鉴于此,本文首先回顾了我国产业结构高度的发展历程,重点梳理了“一带一路”沿线主要国家的产业结构情况,并以同样的方法测算了各国产业结构高度。进一步地,本文对影响国际产业合作的其他重要考量因素(GDP、劳动力及境外投资)进行了分析,并将此四个变量定义为“钻石理论”的四个维度,以获得针对国家产业特征的产业合作路径。
本文用产业结构高度指标作为衡量“一带一路”沿线国家产业结构的重要指标,原因在于:一是产业结构高度衡量了各国产业发展的阶段,是其工业化进程阶段的有效表征;二是产业结构高度能有效反映各生产要素及产业结构比例对整体经济发展的影响,其中包括但并不限于劳动生产率的提升、技术水平提升、资本积累的提升等;三是我国产业结构高度研究充分且数据充分,具备与沿线各国经济发展的可比性(刘伟,1995;周昌林和魏建良,2007;张辉,2009;张辉和任抒杨,2010)。
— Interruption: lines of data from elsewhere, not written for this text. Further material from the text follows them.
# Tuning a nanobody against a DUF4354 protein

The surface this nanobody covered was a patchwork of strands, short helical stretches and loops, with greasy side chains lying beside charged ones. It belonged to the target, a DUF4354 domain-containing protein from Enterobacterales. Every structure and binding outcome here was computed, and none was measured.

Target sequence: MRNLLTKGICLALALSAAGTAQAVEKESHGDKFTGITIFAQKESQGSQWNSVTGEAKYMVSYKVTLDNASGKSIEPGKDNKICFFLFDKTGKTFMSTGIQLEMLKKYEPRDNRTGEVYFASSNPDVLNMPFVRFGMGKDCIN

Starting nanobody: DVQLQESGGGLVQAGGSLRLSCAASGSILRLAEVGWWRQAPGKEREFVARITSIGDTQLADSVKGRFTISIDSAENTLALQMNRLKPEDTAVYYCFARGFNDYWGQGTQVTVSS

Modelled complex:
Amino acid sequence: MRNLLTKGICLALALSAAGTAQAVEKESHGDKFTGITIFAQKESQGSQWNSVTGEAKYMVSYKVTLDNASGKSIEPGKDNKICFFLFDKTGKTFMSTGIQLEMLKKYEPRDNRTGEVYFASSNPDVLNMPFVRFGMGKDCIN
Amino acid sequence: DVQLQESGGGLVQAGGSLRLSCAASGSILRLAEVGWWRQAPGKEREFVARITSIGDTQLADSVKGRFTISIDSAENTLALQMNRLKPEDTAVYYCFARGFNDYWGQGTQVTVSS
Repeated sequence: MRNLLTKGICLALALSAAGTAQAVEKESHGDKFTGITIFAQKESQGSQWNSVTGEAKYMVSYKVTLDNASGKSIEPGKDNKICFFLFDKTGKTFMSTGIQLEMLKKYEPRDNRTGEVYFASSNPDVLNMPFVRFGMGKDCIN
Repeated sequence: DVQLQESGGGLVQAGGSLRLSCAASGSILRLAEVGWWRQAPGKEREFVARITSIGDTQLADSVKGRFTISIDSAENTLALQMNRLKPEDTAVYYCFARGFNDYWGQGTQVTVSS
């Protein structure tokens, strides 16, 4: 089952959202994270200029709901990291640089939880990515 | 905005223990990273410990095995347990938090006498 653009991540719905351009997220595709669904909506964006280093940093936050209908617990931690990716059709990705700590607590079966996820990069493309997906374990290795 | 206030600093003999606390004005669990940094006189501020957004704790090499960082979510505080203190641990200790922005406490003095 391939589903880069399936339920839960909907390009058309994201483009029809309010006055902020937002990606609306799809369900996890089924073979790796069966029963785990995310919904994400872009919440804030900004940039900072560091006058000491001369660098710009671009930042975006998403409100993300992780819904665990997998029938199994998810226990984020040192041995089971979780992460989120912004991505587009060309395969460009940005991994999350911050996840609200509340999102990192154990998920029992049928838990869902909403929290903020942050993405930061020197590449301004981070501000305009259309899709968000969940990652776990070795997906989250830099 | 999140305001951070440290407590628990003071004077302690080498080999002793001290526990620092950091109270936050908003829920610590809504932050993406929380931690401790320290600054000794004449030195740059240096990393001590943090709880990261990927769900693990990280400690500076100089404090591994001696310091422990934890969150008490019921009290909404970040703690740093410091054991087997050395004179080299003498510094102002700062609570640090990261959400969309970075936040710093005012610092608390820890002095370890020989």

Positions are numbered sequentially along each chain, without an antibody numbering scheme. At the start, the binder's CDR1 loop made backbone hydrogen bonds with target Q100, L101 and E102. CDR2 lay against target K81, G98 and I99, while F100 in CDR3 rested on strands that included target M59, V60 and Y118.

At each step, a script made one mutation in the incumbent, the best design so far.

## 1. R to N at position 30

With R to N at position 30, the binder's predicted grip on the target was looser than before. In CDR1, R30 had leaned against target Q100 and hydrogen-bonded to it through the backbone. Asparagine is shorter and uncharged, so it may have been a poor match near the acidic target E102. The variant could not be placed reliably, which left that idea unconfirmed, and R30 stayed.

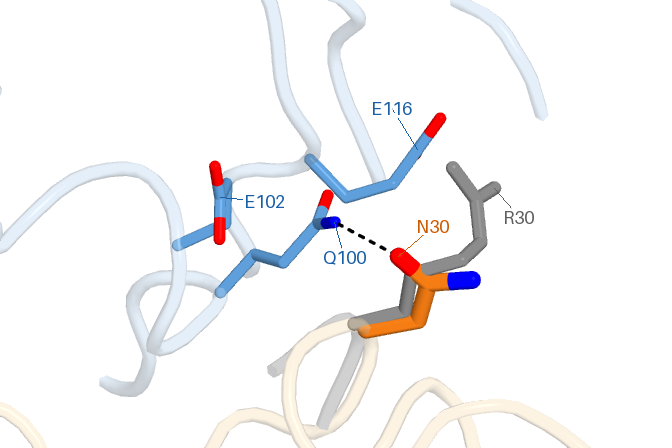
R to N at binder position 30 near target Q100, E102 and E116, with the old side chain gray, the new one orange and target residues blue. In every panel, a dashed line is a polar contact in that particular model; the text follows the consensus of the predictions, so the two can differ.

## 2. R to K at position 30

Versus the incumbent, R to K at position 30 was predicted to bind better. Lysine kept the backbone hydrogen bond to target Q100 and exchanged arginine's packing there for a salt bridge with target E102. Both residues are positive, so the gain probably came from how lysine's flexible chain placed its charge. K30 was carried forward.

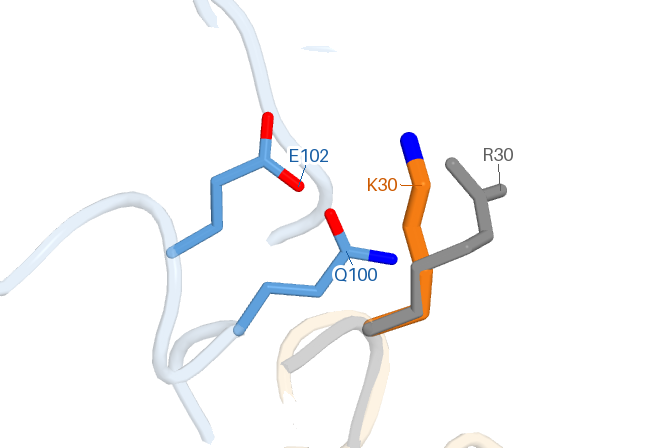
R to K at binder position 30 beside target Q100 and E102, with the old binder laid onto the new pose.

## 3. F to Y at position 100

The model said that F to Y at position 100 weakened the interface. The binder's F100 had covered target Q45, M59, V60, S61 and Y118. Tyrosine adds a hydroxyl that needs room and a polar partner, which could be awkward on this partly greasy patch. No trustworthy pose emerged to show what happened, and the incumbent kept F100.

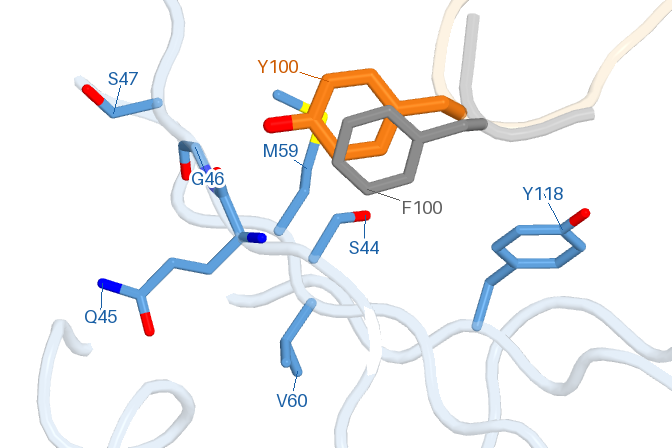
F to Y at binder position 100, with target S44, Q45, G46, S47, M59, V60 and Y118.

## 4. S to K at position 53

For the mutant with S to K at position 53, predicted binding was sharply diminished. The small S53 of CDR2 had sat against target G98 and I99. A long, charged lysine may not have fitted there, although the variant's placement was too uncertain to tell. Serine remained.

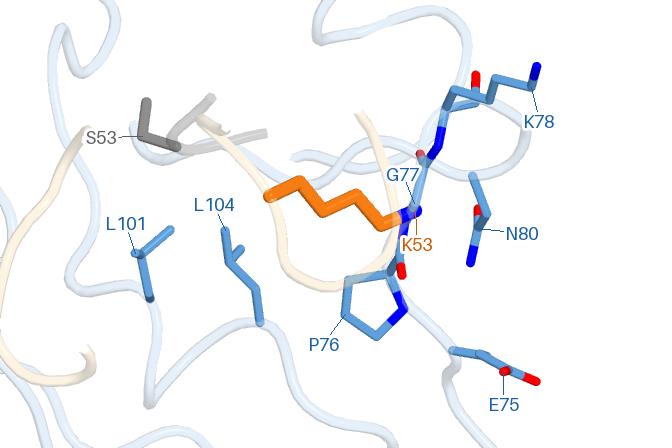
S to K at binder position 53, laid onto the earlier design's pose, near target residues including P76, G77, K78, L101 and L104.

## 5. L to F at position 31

本文沿用刘伟等(2008)的研究逻辑,认为产业结构高度不仅是不同产业份额和比例的衡量,还是劳动生产率的衡量。而其演化发展过程的内涵则是:在产业结构中,第一产业优势逐渐向第二产业、第三产业优势转变;在部门结构中由劳动密集型产业向资本密集型产业、技术密集型产业转变;在产品结构中,由制造初级产品向制造中间产品、最终产品转变(周林、杨云龙和刘伟,1987)。本文简述以上计算方法如下,产业结构高度指标为H:
H=Σvit * LPitN
其中i表示为1、2、3,定义为一、二、三次产业;Vit表示为t时间内产业i在GDP中所占的比重;LPitN为t时间内产业i的劳动生产率的标准化参量,定义为:
LPitN=(LPit-LPib)/(LPif-LPib)
LPit=VAit / Lit
其中VAit为t时间产业i的增加值,Lit为t时间产业i的劳动力数量,LPit为t时间产业i的劳动生产率;LPib为工业化起步时产业i的劳动生产率;LPif为工业化完成时产业i的劳动生产率。
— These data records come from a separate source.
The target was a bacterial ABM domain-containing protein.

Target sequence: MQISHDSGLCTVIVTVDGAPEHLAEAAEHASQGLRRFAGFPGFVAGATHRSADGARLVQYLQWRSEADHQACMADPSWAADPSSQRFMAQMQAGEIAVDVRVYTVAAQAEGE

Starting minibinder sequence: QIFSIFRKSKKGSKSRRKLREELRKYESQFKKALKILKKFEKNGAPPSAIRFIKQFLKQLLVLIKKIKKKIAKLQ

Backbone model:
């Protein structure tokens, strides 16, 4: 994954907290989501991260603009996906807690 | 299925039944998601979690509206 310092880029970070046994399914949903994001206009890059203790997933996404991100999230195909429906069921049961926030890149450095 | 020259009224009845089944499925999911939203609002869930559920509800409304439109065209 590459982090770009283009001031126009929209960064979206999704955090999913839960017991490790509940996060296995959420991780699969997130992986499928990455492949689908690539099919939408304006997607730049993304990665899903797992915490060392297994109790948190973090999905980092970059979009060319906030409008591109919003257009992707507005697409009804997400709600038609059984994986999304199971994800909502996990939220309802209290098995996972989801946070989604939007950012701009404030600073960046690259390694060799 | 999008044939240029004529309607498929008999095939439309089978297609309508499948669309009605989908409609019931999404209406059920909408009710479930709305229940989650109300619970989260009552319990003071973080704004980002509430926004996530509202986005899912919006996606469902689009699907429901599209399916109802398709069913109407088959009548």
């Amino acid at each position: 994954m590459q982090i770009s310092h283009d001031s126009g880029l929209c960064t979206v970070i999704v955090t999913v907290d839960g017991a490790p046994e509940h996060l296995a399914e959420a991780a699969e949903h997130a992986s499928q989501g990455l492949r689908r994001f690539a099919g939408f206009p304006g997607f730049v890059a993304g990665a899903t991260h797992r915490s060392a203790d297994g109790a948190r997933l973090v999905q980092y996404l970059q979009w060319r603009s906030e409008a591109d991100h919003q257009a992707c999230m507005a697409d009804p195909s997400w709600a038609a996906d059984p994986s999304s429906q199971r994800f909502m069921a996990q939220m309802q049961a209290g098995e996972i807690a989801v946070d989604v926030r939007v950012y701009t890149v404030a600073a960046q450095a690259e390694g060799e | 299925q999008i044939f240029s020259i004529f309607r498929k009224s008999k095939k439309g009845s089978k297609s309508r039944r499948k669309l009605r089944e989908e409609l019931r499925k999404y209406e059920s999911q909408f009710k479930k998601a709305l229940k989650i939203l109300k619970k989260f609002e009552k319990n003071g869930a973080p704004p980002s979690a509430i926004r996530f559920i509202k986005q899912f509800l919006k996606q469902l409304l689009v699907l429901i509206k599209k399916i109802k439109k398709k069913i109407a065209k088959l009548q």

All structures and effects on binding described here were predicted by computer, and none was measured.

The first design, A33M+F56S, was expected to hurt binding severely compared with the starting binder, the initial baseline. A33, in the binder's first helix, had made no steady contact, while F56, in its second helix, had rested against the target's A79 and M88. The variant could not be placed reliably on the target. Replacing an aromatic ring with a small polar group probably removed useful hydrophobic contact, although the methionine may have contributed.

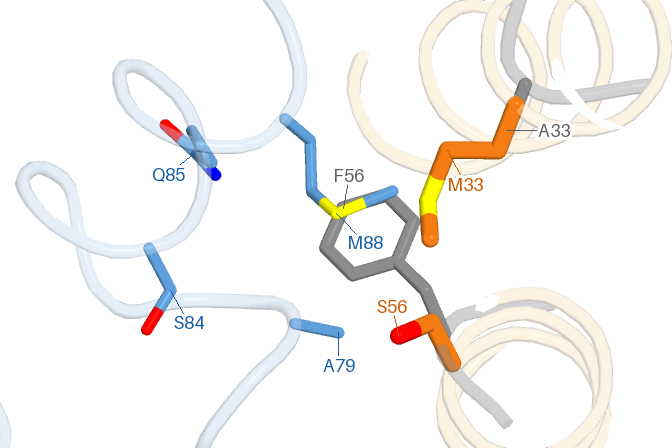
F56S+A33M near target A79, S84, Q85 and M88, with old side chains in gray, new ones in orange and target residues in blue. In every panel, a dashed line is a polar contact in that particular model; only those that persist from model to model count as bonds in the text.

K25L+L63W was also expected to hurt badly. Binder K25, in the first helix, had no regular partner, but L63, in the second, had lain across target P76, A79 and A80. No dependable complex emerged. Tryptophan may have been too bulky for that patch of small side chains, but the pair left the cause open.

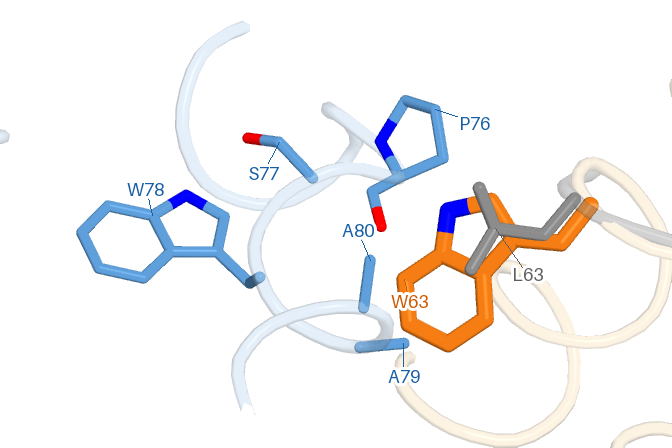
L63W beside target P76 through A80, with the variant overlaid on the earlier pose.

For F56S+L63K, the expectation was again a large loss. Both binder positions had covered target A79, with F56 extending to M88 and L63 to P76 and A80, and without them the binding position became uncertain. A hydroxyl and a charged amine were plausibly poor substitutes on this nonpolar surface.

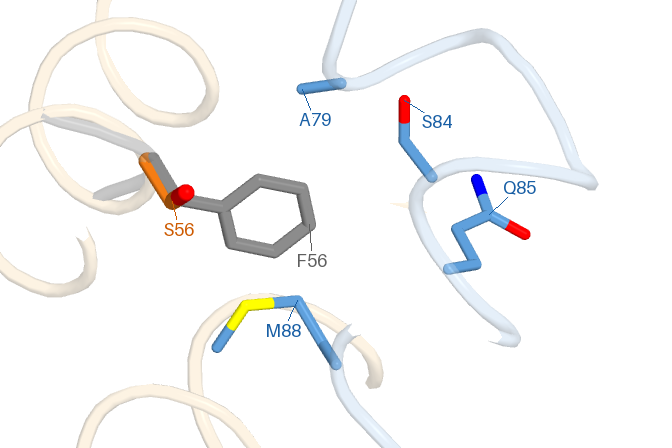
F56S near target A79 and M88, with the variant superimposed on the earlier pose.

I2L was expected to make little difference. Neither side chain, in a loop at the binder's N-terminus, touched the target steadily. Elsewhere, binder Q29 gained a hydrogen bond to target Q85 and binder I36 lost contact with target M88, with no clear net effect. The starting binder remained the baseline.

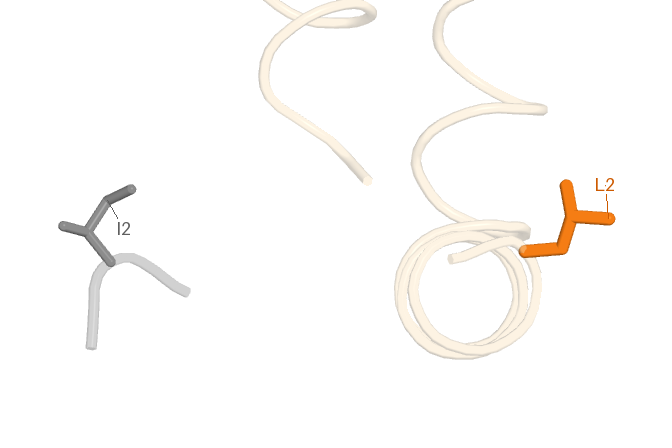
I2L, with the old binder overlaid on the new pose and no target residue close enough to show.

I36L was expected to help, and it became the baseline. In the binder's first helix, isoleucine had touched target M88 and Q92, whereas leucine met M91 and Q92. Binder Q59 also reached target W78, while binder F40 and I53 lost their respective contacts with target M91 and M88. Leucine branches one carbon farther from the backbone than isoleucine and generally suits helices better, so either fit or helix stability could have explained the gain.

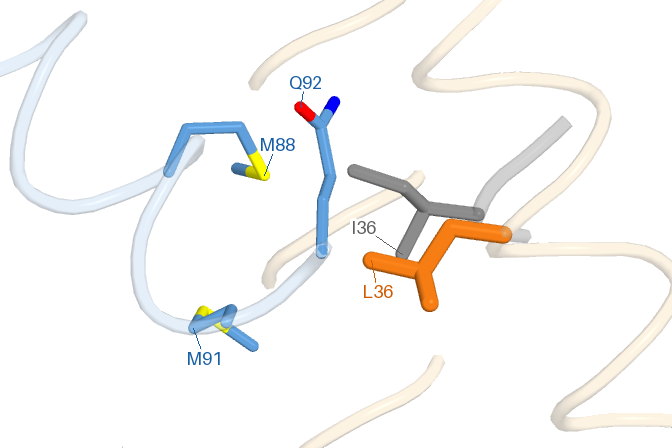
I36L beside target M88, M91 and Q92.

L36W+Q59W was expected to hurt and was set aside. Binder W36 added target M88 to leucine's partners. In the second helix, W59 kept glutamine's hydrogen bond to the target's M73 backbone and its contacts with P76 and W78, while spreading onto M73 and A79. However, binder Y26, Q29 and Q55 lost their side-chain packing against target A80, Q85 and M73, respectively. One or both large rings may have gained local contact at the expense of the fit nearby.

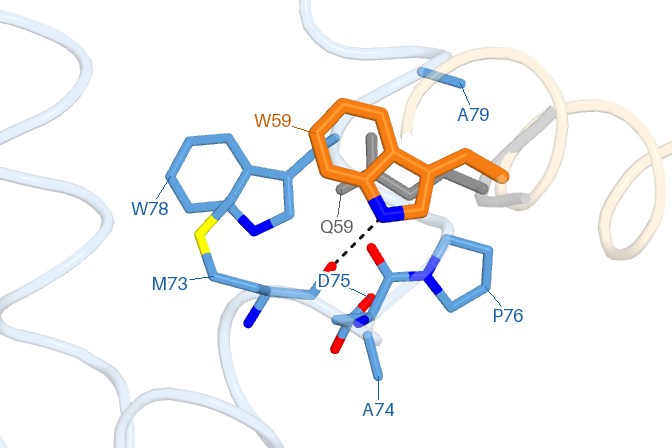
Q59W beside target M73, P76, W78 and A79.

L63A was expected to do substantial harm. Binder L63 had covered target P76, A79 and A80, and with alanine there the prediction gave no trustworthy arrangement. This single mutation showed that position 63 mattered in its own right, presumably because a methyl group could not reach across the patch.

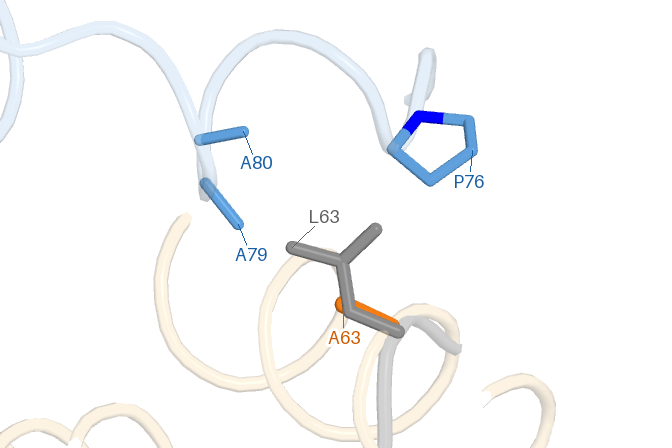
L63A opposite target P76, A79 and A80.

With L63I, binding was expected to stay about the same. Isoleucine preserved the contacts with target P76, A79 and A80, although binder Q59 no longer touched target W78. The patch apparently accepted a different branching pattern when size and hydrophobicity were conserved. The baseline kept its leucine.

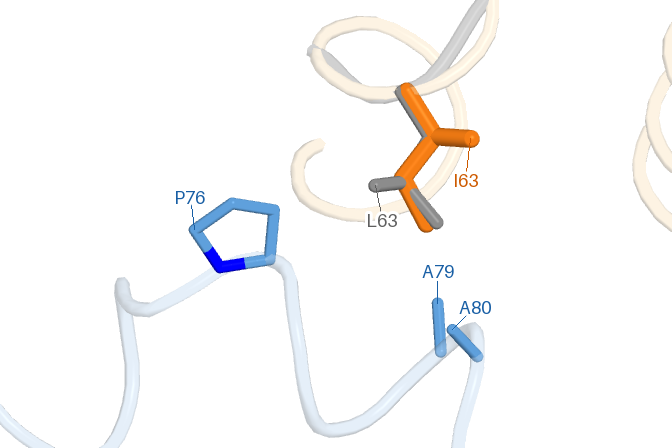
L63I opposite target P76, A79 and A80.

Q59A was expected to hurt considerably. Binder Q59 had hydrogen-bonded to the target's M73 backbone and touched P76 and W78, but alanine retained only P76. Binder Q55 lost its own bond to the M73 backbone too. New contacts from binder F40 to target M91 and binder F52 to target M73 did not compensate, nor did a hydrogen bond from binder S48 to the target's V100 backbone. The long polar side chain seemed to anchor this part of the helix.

本文修订了上文中工业化进程劳动生产率标准。依据钱纳里(Chenery, 1986)的方法,将1977年劳动生产率标准(工业化起点140美元,工业化终点2100美元),折算美国CPI后计算得到2010年劳动生产率标准,详见表1。
由于本文对各国产业结构进行横向对比,采用世界银行数据进行分析,因此对于中国产业结构高度也将采用世界银行统计口径进行分析。与我国统计口径相比,世界银行统计结果偏高(1992—2005年平均方差±1.21%),但整体趋势和发展阶段吻合一致。通过对中国产业结构1992—2015年进行统计分析,下页表2的结果显示:(1)中国产业结构高度化一直稳步推进。刘伟等(2005)的研究表明,1998年后中国工业化进程进入了加速阶段。本文的研究延展了整体时间序列至2015年,侧面验证中国工业化在1998年后进入了加速阶段。(2)中国第一产业和第二产业的发展速度低于第三产业的发展速度。究其原因,主要是由于城市化以及第三产业的非均衡发展造成的。通过对中国投入产出分析(张辉和任抒杨,2010)可以看出,第三产业尤其是传统服务业在工业化进程中受资本以及科技的影响,产业结构发展不均衡。(3)从平均的角度看,2015年我国工业化进程刚刚超过工业化完成的标准。但是本文认为,第一产业(0.3251)、第二产业(0.5619)的劳动生产率仍低于工业化完成水平,因此从结构的角度来看,我国工业化进程仍然需要持续一段时间。(4)比较2000年与2015年,第二产业的劳动生产率已经提升3倍有余,第二产业的生产要素已经更新换代,许多劳动力密集型的企业转向了技术和资本密集型。因此不少企业在国际市场上重新寻找生产要素,这也为“一带一路”产业合作提供了实践发展基础。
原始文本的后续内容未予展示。